:: WHAT YOU WILL DO ::
Only the lines below between the one holding "Swap p.Gln27Tyr, overlaid" and the one holding "Swap p.Leu51Phe near target Leu21 and Ser23.", inclusive, are to be reproduced word for word; the pictures are to be left out.

:: AVAILABLE DATA ::
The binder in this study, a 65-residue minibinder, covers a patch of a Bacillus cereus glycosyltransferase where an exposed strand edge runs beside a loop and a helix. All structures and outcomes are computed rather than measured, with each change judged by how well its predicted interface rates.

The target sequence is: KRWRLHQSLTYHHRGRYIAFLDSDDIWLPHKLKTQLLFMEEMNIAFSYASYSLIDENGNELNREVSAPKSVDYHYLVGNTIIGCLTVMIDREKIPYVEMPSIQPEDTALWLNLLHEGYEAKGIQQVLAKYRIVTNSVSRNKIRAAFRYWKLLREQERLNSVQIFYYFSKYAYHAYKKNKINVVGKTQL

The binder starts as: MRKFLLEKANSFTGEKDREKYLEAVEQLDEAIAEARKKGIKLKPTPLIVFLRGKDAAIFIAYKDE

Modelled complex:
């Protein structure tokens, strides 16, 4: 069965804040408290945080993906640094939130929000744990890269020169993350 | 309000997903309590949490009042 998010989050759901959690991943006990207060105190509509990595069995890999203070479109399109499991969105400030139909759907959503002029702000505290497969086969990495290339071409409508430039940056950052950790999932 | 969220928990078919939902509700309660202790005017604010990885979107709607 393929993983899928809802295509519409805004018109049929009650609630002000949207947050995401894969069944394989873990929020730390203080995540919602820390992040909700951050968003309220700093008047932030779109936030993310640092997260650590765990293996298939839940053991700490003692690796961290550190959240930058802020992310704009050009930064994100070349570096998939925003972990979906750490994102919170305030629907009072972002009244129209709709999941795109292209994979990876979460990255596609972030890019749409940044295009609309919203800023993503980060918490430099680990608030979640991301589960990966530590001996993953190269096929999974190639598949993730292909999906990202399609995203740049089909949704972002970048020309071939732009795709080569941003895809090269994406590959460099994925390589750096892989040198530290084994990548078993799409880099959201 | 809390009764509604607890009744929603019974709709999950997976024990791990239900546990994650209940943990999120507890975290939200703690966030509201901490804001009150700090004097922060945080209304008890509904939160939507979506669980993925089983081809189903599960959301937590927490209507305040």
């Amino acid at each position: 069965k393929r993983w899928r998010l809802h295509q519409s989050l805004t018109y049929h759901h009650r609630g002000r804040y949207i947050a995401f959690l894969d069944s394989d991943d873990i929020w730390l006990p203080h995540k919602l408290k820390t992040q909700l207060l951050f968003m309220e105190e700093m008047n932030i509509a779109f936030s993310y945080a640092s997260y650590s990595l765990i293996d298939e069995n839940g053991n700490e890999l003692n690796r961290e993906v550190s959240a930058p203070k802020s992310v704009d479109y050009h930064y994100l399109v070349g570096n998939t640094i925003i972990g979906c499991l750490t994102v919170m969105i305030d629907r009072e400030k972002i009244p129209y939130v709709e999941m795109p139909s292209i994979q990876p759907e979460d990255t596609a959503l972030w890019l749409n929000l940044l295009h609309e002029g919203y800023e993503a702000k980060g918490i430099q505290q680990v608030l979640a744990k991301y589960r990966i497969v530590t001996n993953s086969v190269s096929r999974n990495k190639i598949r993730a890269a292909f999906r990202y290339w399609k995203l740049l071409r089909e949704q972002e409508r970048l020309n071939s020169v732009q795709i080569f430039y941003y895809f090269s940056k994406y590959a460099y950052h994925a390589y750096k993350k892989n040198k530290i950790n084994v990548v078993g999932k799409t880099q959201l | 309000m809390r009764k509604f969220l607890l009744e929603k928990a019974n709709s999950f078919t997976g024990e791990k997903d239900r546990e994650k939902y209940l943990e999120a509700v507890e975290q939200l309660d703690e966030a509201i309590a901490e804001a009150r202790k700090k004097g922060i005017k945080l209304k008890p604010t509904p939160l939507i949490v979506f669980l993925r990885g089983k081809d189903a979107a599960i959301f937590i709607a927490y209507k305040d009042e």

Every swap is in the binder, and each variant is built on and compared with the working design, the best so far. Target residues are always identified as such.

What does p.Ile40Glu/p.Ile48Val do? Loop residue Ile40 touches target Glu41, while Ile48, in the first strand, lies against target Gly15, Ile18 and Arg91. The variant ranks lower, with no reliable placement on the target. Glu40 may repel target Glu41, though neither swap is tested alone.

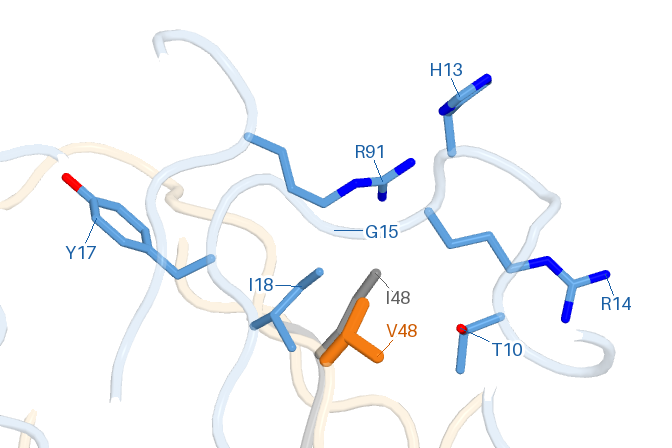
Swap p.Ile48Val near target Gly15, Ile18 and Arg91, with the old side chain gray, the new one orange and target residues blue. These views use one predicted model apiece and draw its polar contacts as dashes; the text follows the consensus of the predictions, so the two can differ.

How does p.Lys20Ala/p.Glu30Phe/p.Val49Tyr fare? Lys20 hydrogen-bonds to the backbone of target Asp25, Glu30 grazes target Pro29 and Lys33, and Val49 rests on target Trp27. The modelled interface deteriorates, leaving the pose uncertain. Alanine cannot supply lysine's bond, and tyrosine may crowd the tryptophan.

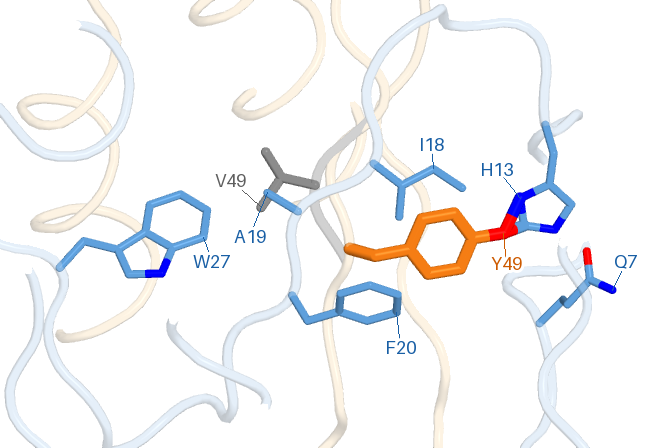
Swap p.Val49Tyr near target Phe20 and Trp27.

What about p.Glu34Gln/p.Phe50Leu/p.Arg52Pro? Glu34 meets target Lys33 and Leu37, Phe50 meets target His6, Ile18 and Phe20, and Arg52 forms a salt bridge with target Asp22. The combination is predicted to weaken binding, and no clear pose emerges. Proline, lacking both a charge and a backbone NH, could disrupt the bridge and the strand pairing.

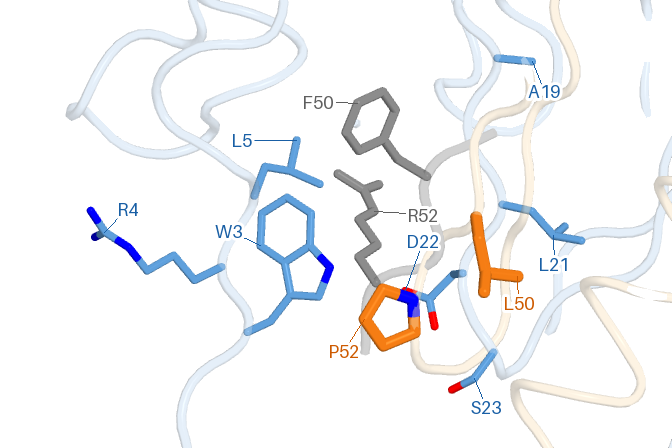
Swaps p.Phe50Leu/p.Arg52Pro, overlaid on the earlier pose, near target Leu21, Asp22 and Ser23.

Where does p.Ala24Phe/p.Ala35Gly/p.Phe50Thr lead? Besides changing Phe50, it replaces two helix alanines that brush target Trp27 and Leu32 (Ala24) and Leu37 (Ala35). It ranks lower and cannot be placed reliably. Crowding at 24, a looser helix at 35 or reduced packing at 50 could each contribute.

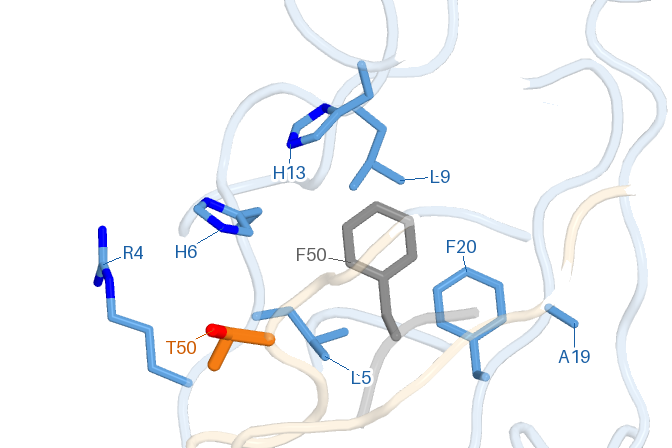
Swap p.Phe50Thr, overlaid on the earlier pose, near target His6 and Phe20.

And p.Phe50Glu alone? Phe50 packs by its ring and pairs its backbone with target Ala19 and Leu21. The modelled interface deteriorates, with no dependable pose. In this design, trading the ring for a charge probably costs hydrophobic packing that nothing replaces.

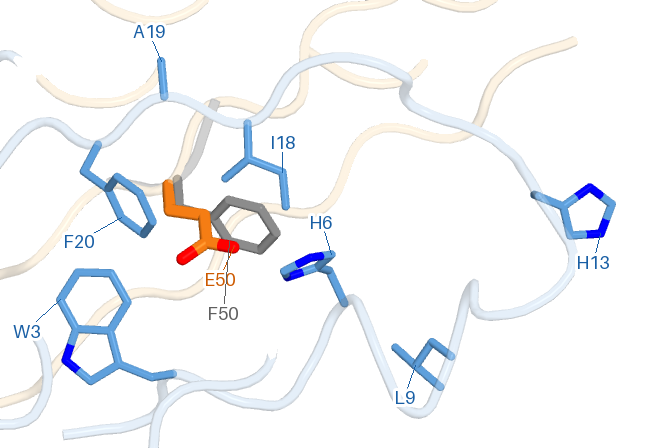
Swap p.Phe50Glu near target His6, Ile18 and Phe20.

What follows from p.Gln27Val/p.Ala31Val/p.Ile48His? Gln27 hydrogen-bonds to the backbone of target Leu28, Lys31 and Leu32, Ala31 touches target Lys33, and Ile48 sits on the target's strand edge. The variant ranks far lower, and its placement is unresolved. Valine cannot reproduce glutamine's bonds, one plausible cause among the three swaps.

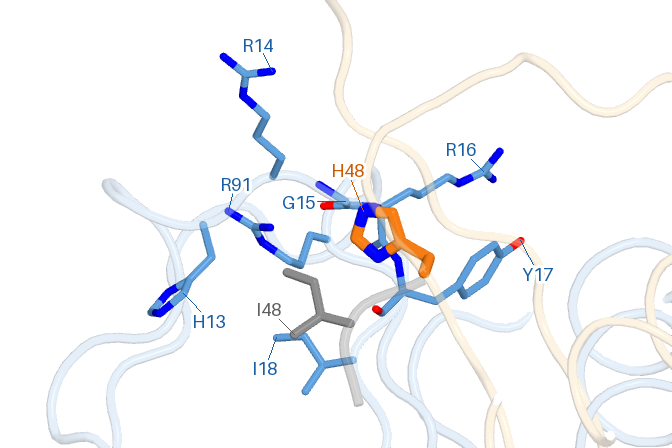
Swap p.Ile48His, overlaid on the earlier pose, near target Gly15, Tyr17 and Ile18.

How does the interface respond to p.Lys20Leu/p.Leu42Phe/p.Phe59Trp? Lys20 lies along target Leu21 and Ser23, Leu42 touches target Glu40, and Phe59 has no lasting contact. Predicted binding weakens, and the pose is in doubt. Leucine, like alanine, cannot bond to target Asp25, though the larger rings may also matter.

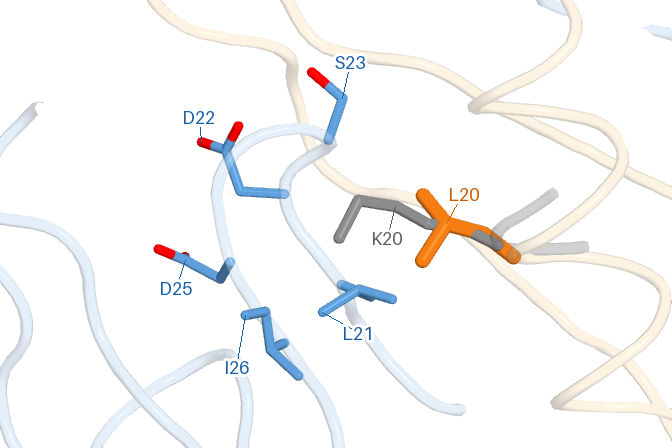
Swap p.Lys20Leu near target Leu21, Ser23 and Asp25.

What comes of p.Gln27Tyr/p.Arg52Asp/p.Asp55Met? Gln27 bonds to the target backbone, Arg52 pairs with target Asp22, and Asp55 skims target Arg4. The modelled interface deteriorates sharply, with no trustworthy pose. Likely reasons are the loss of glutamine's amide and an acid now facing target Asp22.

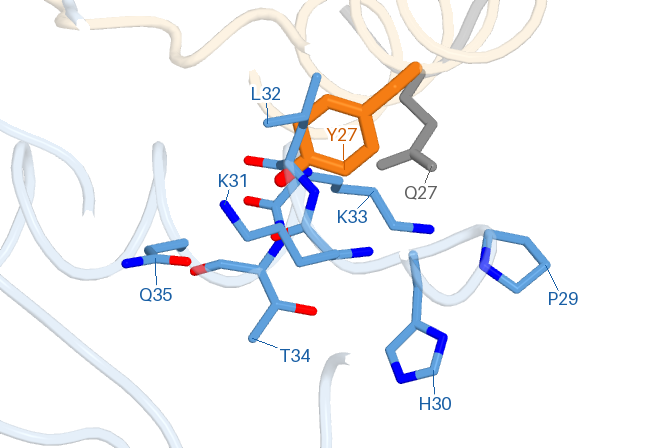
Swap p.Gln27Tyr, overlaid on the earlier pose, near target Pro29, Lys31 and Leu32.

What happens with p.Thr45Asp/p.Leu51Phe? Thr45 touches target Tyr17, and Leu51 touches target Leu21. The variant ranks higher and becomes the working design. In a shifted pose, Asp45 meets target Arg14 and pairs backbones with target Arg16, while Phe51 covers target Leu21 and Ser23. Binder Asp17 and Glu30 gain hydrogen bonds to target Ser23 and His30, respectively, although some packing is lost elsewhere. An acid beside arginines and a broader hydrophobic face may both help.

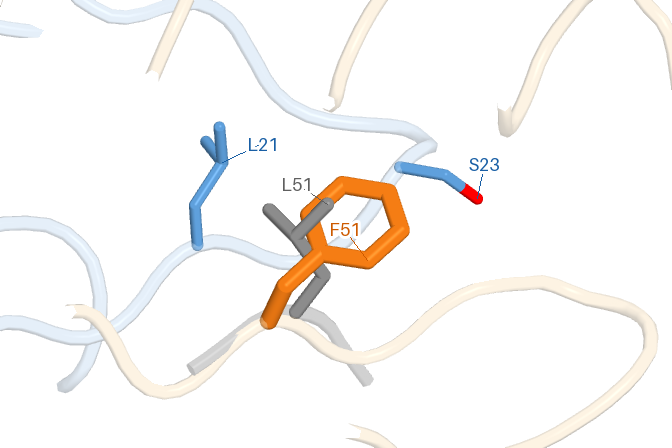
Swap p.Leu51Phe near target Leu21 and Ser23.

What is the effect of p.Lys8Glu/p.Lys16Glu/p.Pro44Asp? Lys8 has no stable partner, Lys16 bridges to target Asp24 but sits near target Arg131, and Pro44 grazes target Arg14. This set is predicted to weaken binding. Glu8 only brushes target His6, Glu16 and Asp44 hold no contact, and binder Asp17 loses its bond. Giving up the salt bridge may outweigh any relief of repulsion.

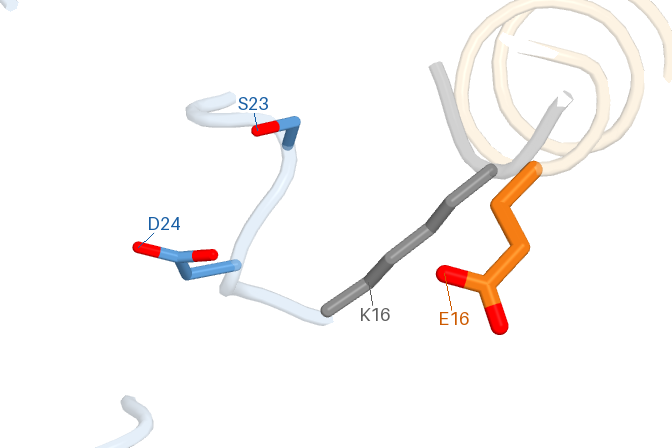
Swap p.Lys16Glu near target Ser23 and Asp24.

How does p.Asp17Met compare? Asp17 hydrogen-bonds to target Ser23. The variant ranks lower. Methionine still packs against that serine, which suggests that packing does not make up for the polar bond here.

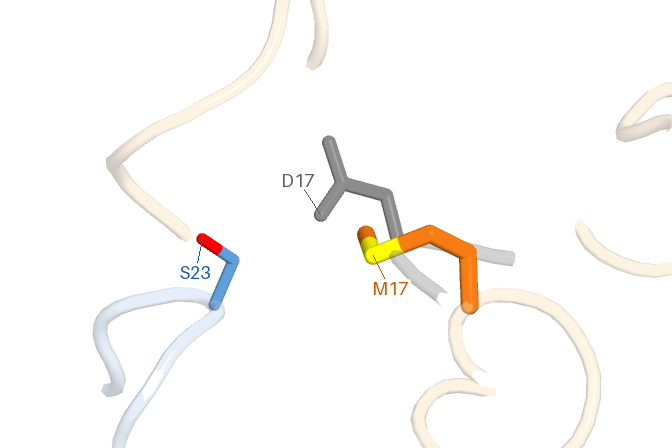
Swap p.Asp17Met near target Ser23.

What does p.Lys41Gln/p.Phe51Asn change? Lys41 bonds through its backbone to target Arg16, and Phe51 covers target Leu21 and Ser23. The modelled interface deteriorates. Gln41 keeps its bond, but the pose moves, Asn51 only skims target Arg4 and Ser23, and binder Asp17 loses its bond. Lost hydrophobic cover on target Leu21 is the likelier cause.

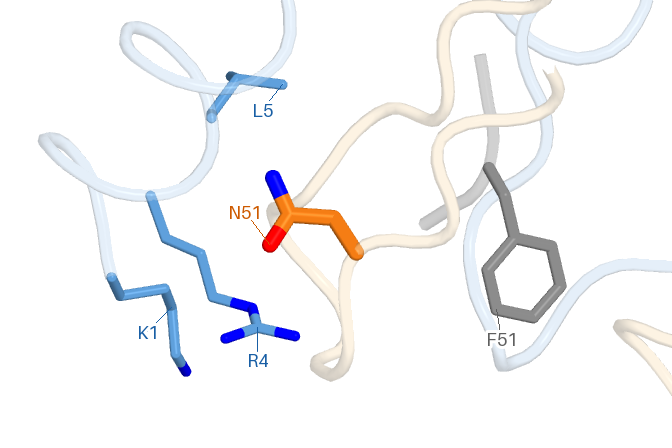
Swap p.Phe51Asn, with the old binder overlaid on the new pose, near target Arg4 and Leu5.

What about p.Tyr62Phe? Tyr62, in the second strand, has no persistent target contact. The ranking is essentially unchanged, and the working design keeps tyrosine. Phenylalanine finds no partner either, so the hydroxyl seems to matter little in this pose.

:: PROBLEM SOLUTION ::
Swap p.Gln27Tyr, overlaid on the earlier pose, near target Pro29, Lys31 and Leu32.

What happens with p.Thr45Asp/p.Leu51Phe? Thr45 touches target Tyr17, and Leu51 touches target Leu21. The variant ranks higher and becomes the working design. In a shifted pose, Asp45 meets target Arg14 and pairs backbones with target Arg16, while Phe51 covers target Leu21 and Ser23. Binder Asp17 and Glu30 gain hydrogen bonds to target Ser23 and His30, respectively, although some packing is lost elsewhere. An acid beside arginines and a broader hydrophobic face may both help.

Swap p.Leu51Phe near target Leu21 and Ser23.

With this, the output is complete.